**Exercise goal**
Copy exactly the lines of the material below that fall between the line with "Solution: Much more" and the line with "Arginine and tyrosine", both of those lines included; pictures stay out.

**Task input**
────────────────
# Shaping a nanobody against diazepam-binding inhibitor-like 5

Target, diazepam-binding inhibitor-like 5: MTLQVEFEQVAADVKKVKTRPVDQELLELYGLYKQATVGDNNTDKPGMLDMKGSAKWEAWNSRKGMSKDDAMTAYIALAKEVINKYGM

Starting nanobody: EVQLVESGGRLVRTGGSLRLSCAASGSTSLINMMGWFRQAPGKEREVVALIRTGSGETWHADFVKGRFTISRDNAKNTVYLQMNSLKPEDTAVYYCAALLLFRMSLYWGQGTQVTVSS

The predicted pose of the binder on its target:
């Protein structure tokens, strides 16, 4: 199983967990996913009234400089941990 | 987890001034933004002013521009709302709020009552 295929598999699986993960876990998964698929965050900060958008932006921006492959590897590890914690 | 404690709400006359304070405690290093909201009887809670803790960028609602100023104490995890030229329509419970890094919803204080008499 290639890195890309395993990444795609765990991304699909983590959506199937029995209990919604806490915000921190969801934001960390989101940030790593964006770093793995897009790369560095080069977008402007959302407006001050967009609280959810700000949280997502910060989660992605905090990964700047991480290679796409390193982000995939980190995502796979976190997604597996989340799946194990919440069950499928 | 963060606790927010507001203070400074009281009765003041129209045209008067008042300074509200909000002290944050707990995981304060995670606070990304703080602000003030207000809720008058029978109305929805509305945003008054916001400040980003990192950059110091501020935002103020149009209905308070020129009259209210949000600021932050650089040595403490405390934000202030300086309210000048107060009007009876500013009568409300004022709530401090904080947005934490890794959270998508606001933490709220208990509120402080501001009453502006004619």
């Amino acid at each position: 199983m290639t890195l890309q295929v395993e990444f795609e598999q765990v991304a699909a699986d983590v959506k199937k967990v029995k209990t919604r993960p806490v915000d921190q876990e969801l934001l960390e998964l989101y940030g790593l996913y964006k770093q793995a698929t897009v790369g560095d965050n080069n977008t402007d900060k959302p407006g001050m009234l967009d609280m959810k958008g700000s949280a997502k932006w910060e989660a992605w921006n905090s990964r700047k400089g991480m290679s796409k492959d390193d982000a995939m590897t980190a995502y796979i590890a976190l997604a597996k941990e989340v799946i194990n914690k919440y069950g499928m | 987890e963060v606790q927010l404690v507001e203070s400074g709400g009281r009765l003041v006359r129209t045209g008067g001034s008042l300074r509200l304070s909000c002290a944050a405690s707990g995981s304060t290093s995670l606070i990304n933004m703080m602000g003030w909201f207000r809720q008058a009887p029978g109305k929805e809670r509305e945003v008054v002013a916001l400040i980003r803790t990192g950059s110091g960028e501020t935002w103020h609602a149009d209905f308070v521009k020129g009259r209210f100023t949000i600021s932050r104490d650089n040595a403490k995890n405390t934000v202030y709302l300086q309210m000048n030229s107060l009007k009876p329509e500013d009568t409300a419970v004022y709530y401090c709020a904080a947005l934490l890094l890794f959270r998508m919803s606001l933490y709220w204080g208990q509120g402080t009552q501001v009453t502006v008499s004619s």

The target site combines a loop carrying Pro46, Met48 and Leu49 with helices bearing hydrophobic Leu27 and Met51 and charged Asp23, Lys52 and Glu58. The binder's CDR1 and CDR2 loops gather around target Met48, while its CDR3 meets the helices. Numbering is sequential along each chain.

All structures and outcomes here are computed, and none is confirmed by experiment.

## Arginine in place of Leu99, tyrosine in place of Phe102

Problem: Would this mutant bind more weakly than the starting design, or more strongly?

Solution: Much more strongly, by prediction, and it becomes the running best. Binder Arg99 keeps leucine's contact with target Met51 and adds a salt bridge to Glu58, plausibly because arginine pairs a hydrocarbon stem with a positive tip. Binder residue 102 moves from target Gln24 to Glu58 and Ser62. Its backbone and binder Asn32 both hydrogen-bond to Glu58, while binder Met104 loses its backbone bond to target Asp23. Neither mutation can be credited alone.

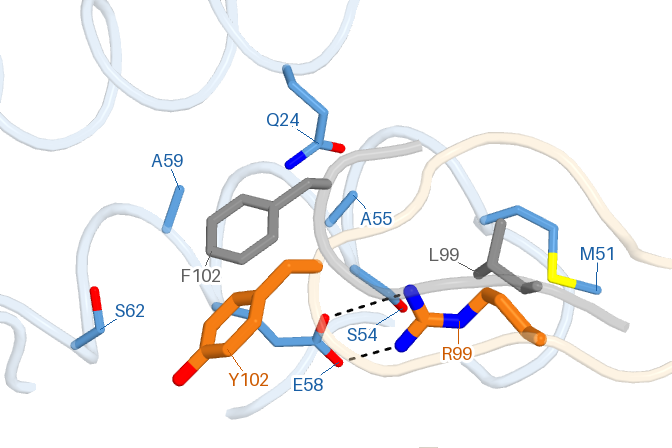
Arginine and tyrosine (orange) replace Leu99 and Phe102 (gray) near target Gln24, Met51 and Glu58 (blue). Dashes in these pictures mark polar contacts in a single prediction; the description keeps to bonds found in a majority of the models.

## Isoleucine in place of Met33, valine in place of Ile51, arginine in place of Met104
────────────────
**Completed task**
Solution: Much more strongly, by prediction, and it becomes the running best. Binder Arg99 keeps leucine's contact with target Met51 and adds a salt bridge to Glu58, plausibly because arginine pairs a hydrocarbon stem with a positive tip. Binder residue 102 moves from target Gln24 to Glu58 and Ser62. Its backbone and binder Asn32 both hydrogen-bond to Glu58, while binder Met104 loses its backbone bond to target Asp23. Neither mutation can be credited alone.

Arginine and tyrosine (orange) replace Leu99 and Phe102 (gray) near target Gln24, Met51 and Glu58 (blue). Dashes in these pictures mark polar contacts in a single prediction; the description keeps to bonds found in a majority of the models.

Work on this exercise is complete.